The following chunk o' code enforces the rule just when updating an employee's salary. Points of interest include:
it has user-defined exceptions to identify rule violations. Really these should be defined in a package specification, so other program units can reference them.
the use of SELECT ... FOR UPDATE to lock the rows of interest.
the use of COMMIT and ROLLBACK to release the locks. In a real implementation this might be handled differently (i.e. by the calling program).
create or replace procedure change_emp_sal
( p_eno in emp.empno%type
, p_new_sal in emp.sal%type )
is
type emp_nt is table of emp%rowtype;
l_emp emp%rowtype;
l_mgr emp%rowtype;
l_subords emp_nt;
l_idx pls_integer;
x_mgr_not_paid_enough exception;
pragma exception_init(x_mgr_not_paid_enough, -20000);
x_sub_paid_too_much exception;
pragma exception_init(x_sub_paid_too_much, -20001);
begin
-- lock the employee record
select * into l_emp
from emp
where empno = p_eno
for update of sal;
-- lock their manager's record (if they have one)
if l_emp.mgr is not null
then
select * into l_mgr
from emp
where empno = l_emp.mgr
for update;
end if;
-- lock their subordinates' records
select * bulk collect into l_subords
from emp
where mgr = p_eno
for update;
-- compare against manager's salary
if l_mgr.sal is not null
and l_mgr.sal < ( p_new_sal * 1.1 )
then
raise x_mgr_not_paid_enough;
end if;
-- compare against subordinates' salaries
for i in 1..l_subords.count()
loop
if l_subords(i).sal > ( p_new_sal * 0.9 )
then
l_idx := i;
raise x_sub_paid_too_much;
end if;
end loop;
-- no exceptions raised so we can go ahead
update emp
set sal = p_new_sal
where empno = p_eno;
-- commit to free the locks
commit;
exception
when x_mgr_not_paid_enough then
dbms_output.put_line ('Error! manager only earns '||l_mgr.sal);
rollback;
raise;
when x_sub_paid_too_much then
dbms_output.put_line ('Error! subordinate earns '||l_subords(l_idx).sal);
rollback;
raise;
end change_emp_sal;
/
Here are the four employees of Deptarment 50:
SQL> select e.empno, e.ename, e.sal, m.ename as mgr_name, m.empno as mgr_no
2 from emp e join emp m on (e.mgr = m.empno)
3 where e.deptno = 50
4 order by sal asc
5 /
EMPNO ENAME SAL MGR_NAME MGR_NO
---------- ---------- ---------- ---------- ----------
8060 VERREYNNE 2850 FEUERSTEIN 8061
8085 TRICHLER 3500 FEUERSTEIN 8061
8100 PODER 3750 FEUERSTEIN 8061
8061 FEUERSTEIN 4750 SCHNEIDER 7839
SQL>
Let's try to give Billy a big raise, which should fail...

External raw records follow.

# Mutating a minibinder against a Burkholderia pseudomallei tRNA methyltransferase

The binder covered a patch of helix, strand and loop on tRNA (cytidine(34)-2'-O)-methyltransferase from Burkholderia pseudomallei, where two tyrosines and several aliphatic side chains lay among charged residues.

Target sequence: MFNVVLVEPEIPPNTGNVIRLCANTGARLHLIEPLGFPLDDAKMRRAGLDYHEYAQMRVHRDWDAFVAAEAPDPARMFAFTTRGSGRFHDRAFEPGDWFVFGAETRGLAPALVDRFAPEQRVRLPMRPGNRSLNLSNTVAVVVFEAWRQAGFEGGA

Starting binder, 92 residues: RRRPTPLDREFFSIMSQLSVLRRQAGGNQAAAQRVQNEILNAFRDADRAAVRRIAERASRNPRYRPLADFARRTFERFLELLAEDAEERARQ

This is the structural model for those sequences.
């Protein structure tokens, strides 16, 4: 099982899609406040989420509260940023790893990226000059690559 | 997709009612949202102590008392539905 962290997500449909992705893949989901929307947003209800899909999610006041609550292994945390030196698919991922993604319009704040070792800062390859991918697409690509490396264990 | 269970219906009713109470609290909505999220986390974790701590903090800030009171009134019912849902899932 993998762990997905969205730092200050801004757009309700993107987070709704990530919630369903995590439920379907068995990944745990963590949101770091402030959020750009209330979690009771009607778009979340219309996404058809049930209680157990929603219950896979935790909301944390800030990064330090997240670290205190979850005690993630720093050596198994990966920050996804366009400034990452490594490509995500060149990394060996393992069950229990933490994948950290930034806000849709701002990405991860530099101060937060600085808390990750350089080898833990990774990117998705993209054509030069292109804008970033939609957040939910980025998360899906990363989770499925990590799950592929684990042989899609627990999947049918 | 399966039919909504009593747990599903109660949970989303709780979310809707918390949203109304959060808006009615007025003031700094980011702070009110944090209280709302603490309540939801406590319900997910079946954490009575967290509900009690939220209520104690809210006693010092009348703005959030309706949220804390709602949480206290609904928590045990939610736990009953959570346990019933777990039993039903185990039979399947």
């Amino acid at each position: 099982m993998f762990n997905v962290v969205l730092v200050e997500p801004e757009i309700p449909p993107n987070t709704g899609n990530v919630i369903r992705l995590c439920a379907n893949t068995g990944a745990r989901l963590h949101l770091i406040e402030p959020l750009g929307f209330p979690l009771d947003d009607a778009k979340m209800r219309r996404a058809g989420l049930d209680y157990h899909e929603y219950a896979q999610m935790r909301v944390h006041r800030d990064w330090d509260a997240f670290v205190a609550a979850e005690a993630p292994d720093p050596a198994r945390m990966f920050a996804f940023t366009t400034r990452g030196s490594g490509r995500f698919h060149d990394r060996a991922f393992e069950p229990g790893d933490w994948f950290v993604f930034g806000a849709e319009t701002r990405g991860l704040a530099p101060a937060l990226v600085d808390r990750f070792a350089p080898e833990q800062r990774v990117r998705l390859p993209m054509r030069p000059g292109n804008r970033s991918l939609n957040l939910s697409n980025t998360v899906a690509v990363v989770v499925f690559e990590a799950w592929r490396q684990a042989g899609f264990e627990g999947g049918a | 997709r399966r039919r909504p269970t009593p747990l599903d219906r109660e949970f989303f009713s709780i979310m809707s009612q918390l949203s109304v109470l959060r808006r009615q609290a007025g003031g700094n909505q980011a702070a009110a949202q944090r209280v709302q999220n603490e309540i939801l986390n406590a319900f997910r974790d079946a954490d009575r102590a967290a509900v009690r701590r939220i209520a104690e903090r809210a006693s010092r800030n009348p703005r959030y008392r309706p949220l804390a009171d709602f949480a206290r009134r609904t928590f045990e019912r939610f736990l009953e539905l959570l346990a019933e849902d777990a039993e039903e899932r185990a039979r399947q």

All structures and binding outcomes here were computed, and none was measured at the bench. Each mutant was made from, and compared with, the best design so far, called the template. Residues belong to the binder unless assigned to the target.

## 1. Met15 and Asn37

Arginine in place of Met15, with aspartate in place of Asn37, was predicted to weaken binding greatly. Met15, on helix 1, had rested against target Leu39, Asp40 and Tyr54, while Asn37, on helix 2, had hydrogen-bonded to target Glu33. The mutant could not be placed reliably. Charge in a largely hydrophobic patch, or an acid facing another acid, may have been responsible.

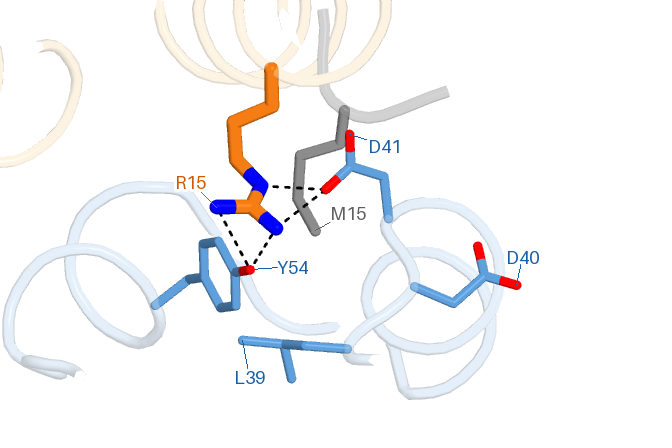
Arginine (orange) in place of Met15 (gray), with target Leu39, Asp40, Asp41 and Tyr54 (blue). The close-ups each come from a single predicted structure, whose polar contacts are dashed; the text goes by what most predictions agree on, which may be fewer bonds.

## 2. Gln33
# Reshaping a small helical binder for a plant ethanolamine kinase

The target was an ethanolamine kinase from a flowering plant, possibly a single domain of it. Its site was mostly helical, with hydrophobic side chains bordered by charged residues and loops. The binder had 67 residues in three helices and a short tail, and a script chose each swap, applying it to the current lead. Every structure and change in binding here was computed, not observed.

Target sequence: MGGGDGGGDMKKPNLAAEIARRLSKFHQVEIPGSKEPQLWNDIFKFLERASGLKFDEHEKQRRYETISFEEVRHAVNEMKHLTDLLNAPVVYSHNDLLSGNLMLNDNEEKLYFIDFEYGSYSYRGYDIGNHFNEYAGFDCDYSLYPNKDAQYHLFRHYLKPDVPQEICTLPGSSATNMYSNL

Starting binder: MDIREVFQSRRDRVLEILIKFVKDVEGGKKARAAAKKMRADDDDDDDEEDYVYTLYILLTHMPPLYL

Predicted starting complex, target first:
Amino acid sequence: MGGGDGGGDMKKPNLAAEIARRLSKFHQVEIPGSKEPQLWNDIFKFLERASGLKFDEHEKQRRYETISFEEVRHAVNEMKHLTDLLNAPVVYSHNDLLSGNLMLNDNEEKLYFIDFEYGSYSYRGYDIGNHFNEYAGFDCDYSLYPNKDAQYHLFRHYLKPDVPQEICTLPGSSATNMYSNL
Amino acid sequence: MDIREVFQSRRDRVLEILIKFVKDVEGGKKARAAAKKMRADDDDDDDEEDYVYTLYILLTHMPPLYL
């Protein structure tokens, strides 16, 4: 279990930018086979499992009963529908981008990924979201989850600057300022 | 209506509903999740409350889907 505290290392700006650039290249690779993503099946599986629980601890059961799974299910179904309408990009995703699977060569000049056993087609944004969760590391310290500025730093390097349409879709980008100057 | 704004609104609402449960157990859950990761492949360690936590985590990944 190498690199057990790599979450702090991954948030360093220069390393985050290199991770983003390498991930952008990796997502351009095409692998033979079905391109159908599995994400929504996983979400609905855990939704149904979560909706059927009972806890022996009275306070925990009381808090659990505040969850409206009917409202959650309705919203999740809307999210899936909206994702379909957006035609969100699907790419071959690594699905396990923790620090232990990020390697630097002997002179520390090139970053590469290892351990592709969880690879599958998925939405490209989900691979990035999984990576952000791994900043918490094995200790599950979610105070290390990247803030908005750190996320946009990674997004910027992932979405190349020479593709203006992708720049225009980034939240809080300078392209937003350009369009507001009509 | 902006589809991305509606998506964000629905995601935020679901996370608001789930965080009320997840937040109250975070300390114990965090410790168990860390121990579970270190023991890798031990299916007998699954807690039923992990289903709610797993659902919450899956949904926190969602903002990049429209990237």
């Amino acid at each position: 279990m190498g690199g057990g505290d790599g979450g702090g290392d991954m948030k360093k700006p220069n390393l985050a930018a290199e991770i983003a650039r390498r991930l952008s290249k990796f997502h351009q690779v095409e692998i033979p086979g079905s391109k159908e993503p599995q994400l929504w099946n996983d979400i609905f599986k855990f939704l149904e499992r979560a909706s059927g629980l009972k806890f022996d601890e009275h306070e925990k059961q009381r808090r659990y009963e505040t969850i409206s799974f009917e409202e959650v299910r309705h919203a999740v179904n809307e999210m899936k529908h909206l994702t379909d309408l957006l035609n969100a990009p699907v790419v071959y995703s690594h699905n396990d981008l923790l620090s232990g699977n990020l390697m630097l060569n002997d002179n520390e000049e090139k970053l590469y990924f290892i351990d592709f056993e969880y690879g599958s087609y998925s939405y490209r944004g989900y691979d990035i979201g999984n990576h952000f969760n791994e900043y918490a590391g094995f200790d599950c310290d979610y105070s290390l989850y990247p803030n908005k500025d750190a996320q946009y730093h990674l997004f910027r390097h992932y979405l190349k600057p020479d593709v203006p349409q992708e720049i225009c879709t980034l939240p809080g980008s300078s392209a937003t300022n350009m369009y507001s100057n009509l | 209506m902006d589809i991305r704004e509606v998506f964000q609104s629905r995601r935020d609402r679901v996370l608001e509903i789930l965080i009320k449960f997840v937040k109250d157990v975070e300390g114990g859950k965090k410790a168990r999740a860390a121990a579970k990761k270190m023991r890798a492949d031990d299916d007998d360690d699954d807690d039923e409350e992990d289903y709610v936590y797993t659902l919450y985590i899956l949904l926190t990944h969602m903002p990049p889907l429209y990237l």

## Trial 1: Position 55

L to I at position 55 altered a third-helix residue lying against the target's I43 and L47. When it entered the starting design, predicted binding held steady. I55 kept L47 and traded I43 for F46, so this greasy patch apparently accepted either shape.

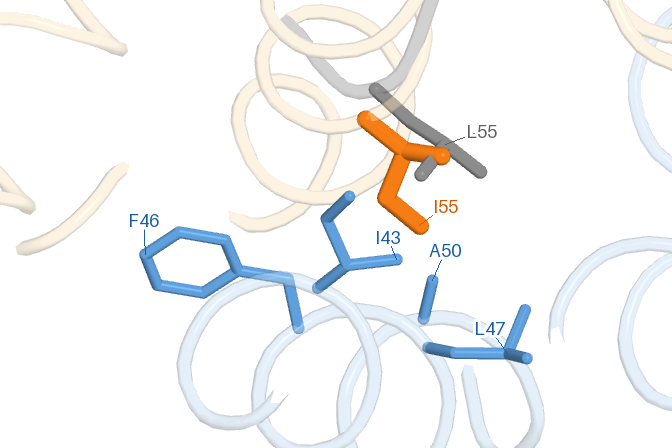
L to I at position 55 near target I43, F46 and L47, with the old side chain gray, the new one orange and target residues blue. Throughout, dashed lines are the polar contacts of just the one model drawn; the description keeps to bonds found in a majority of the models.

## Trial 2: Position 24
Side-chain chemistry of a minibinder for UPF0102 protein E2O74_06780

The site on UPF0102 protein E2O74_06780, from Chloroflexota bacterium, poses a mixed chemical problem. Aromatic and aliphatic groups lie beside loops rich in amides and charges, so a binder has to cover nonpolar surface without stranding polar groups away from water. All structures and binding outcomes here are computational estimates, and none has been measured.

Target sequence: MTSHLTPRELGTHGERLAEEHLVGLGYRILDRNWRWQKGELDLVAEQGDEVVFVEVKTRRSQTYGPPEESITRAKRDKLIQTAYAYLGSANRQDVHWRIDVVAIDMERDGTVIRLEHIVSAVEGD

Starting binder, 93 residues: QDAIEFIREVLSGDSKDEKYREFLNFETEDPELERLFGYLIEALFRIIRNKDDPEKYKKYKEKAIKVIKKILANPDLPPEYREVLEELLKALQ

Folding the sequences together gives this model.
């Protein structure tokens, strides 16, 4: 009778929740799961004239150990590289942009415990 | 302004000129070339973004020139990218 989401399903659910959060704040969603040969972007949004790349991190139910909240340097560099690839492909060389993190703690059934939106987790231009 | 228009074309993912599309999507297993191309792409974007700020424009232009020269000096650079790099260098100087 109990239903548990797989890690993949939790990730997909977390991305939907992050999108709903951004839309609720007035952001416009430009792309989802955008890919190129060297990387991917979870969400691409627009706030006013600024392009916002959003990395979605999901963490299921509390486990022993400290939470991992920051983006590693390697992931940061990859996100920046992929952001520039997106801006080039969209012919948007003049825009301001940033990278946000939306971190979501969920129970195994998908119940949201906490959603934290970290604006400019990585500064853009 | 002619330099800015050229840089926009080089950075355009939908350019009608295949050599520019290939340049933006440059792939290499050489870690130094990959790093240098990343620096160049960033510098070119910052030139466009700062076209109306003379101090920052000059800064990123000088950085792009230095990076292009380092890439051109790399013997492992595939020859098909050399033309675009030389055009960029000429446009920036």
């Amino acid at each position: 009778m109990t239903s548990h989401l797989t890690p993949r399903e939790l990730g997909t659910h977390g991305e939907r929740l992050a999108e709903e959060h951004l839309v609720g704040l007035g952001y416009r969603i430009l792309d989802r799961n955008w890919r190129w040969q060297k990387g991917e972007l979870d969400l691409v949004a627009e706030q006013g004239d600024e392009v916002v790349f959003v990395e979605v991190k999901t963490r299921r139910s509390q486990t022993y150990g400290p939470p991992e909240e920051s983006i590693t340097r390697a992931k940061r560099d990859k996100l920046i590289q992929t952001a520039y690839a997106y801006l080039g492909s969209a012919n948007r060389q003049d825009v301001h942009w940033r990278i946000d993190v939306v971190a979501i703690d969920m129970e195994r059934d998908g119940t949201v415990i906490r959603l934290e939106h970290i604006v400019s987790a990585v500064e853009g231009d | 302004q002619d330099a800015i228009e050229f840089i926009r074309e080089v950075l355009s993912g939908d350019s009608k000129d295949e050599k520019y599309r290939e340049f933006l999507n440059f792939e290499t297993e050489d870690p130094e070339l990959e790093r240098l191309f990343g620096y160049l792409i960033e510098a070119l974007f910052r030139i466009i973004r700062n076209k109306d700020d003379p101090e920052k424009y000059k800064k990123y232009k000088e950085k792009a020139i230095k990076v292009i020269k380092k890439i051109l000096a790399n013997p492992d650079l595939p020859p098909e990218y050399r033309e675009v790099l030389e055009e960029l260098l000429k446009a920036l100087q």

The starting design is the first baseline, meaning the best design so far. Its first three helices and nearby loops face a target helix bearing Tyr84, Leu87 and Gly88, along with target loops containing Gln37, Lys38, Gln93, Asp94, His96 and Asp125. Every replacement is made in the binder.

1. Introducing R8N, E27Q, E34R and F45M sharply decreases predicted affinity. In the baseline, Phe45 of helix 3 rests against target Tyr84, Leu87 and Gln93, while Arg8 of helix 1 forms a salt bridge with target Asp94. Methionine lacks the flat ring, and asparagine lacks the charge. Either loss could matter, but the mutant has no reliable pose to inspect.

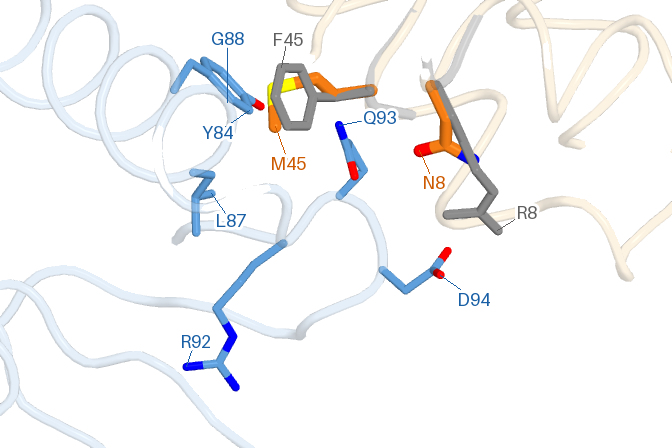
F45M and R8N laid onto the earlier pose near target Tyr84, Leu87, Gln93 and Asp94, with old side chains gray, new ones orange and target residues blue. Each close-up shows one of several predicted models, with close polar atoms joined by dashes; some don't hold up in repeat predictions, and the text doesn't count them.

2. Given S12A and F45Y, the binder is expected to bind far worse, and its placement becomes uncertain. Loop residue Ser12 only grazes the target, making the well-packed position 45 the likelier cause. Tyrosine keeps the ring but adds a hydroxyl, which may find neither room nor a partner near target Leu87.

SQL> exec change_emp_sal (8060, 4500)
Error! manager only earns 4750
BEGIN change_emp_sal (8060, 4500); END;
*
ERROR at line 1:
ORA-20000:
ORA-06512: at "APC.CHANGE_EMP_SAL", line 67
ORA-06512: at line 1
SQL>
Okay, let's give Billy a smaller raise, which should succeed...
SQL> exec change_emp_sal (8060, 4000)
PL/SQL procedure successfully completed.
SQL>
Now let's try to give Steven a swingeing pay cut, which should fail...
SQL> exec change_emp_sal (8061, 3500)
Error! subordinate earns 3500
BEGIN change_emp_sal (8061, 3500); END;
*
ERROR at line 1:
ORA-20001:
ORA-06512: at "APC.CHANGE_EMP_SAL", line 71
ORA-06512: at line 1
SQL>
So let's give Steven a token pay cut, which should succeed ...
SQL> exec change_emp_sal (8061, 4500)
PL/SQL procedure successfully completed.
SQL>
Here is the new pay structure...
SQL> select e.empno, e.ename, e.sal, m.ename as mgr_name, m.empno as mgr_no
2 from emp e join emp m on (e.mgr = m.empno)
3 where e.deptno = 50
4 order by sal asc
5 /
EMPNO ENAME SAL MGR_NAME MGR_NO
---------- ---------- ---------- ---------- ----------
8085 TRICHLER 3500 FEUERSTEIN 8061
8100 PODER 3750 FEUERSTEIN 8061
8060 VERREYNNE 4000 FEUERSTEIN 8061
8061 FEUERSTEIN 4500 SCHNEIDER 7839
SQL>
So it works, as far as it goes. It only handles two of the five scenarios. Refactoring the code to satisfy the other three is left as an exercise for the reader.